Wednesday, June 1, 2016

vp160601 Inspired by a new guy in town: Taking the chill off Seattle 

Several emails exchanged with a newcomer to the Seattle printmaking world, hired by the Henry Gallery to be print curator and programming person, reminds this author of the days when he was a professor at the UW, and how he welcomed Stephen Hazel to town.


Inspiration

Several emails passed between me and a newcomer to the Seattle printmaking world. He was hired by the Henry Gallery to be the print curator and programming person. The first time I approached him I was reminded of the days when I was a professor at the UW, and I welcomed Stephen Hazel and his entourage.
I think it’s only proper to welcome new people who practice in your field, but in the decades I’ve lived here, I have learned that it is exceptional to do so. People talk about the “Seattle Chill,” referring to the fact this is a generally unfriendly place for newcomers.
He’s lived here a year this month, but I didn’t learn about it until last winter, and then I introduced myself to him at the Seattle Print Arts annual meeting. I gave him my card and invited him to come and visit. He never did. Yet, I really wanted to get to know him—I had never met a print curator for any museum in Seattle.
It often occurs to me that it is strange that, if there are print curators at the Seattle Art Museum, the Frye, or in Tacoma, they never seek me out despite that I am the oldest printmaker in the region (with few exceptions) but moreover, a former professor of art in printmaking. Not only that, I’ve traveled around the world and I have met and worked with some of the old, famous printmakers, studied at the Munch Museum, and accumulated a long list of shows and the rest of the things that make for an interesting background.
Could it be that this huge resume of mine is the very reason I feel like a pariah—someone to be avoided because, as Linda Farris once said to me, “You’re too big.” Are people afraid of me, feeling perhaps that they are unworthy? Pshaw!

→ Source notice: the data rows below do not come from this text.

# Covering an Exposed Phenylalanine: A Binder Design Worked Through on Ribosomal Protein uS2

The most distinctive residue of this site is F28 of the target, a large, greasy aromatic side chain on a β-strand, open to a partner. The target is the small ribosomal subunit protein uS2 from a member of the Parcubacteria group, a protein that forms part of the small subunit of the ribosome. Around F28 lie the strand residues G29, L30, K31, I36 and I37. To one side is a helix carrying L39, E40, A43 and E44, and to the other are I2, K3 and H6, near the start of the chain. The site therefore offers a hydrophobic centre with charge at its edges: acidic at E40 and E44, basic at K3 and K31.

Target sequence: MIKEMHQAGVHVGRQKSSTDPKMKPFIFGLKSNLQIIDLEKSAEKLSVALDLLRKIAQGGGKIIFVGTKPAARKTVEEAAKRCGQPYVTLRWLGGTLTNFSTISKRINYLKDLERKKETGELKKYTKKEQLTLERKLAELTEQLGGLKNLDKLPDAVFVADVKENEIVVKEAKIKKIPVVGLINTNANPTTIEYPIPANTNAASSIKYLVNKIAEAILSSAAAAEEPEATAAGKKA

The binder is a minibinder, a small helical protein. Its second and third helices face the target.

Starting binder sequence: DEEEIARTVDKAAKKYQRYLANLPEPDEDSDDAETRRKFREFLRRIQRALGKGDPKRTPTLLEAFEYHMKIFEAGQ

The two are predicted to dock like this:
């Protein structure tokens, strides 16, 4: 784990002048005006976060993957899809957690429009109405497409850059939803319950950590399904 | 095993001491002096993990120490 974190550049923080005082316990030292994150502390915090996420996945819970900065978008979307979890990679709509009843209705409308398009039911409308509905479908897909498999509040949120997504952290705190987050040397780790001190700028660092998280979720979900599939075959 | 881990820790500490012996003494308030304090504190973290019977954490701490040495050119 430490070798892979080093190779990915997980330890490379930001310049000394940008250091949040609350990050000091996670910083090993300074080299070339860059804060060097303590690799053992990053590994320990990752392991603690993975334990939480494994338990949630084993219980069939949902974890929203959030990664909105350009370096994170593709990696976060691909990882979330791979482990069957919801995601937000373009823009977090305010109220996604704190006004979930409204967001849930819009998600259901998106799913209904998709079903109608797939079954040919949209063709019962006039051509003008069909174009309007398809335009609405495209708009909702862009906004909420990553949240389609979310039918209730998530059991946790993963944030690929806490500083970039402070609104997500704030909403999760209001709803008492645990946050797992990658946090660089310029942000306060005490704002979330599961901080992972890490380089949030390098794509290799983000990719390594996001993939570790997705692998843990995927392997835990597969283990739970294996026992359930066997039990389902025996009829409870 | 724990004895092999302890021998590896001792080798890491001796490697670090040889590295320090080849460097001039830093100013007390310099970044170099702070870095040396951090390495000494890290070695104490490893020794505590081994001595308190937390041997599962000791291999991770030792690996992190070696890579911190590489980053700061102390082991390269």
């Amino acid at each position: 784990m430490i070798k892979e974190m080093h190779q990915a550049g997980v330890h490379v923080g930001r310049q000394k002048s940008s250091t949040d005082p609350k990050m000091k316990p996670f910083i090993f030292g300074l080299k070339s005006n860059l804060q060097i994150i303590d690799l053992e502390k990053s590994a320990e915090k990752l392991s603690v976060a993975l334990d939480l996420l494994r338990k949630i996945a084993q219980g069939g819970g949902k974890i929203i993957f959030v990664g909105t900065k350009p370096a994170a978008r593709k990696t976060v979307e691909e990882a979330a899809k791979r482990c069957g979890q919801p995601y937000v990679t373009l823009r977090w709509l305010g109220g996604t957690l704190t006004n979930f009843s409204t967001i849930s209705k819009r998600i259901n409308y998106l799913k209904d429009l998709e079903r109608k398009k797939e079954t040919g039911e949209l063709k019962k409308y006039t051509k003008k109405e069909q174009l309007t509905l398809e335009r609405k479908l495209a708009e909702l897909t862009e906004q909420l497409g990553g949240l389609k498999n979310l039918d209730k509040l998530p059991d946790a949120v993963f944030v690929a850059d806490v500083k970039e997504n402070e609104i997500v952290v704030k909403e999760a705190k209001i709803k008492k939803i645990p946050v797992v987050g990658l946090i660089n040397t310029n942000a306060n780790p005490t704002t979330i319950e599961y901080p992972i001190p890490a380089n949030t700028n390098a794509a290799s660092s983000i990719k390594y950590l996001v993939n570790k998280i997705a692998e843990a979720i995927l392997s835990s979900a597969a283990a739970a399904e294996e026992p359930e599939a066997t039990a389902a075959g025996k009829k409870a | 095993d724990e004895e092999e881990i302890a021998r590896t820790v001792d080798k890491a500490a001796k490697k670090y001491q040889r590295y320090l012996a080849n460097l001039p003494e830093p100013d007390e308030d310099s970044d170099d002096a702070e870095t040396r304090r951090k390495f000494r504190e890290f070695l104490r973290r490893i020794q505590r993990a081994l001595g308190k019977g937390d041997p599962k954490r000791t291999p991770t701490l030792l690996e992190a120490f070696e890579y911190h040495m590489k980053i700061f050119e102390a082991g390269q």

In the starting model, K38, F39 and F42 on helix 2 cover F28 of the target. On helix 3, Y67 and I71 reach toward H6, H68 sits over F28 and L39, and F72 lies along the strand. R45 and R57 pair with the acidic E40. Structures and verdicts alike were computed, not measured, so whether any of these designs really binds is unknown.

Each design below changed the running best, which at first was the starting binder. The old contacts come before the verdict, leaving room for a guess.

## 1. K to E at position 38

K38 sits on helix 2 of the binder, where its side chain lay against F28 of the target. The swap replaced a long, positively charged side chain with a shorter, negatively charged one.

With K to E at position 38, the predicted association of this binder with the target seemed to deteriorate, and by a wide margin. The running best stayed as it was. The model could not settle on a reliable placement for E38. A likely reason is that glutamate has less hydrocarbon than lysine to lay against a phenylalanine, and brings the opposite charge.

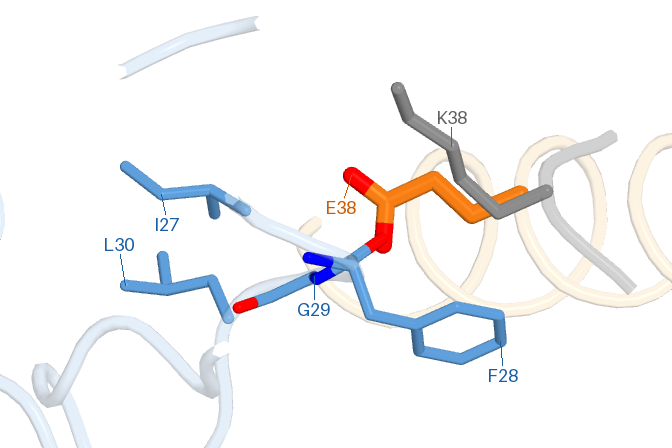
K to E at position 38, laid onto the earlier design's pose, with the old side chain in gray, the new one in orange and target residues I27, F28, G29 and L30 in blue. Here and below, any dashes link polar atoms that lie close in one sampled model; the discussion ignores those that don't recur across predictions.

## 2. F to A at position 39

I’m inspired to do emails with this new guy mainly because he seems untainted by the local printmaking history. He probably doesn’t care about the history of jealousies and grudges that I know about (and try not to care about). I hope he is bigger than that, and if he wants to accomplish great things in Seattle, he probably can if—for one reason—he comes from the outside and is not dependent on local favors.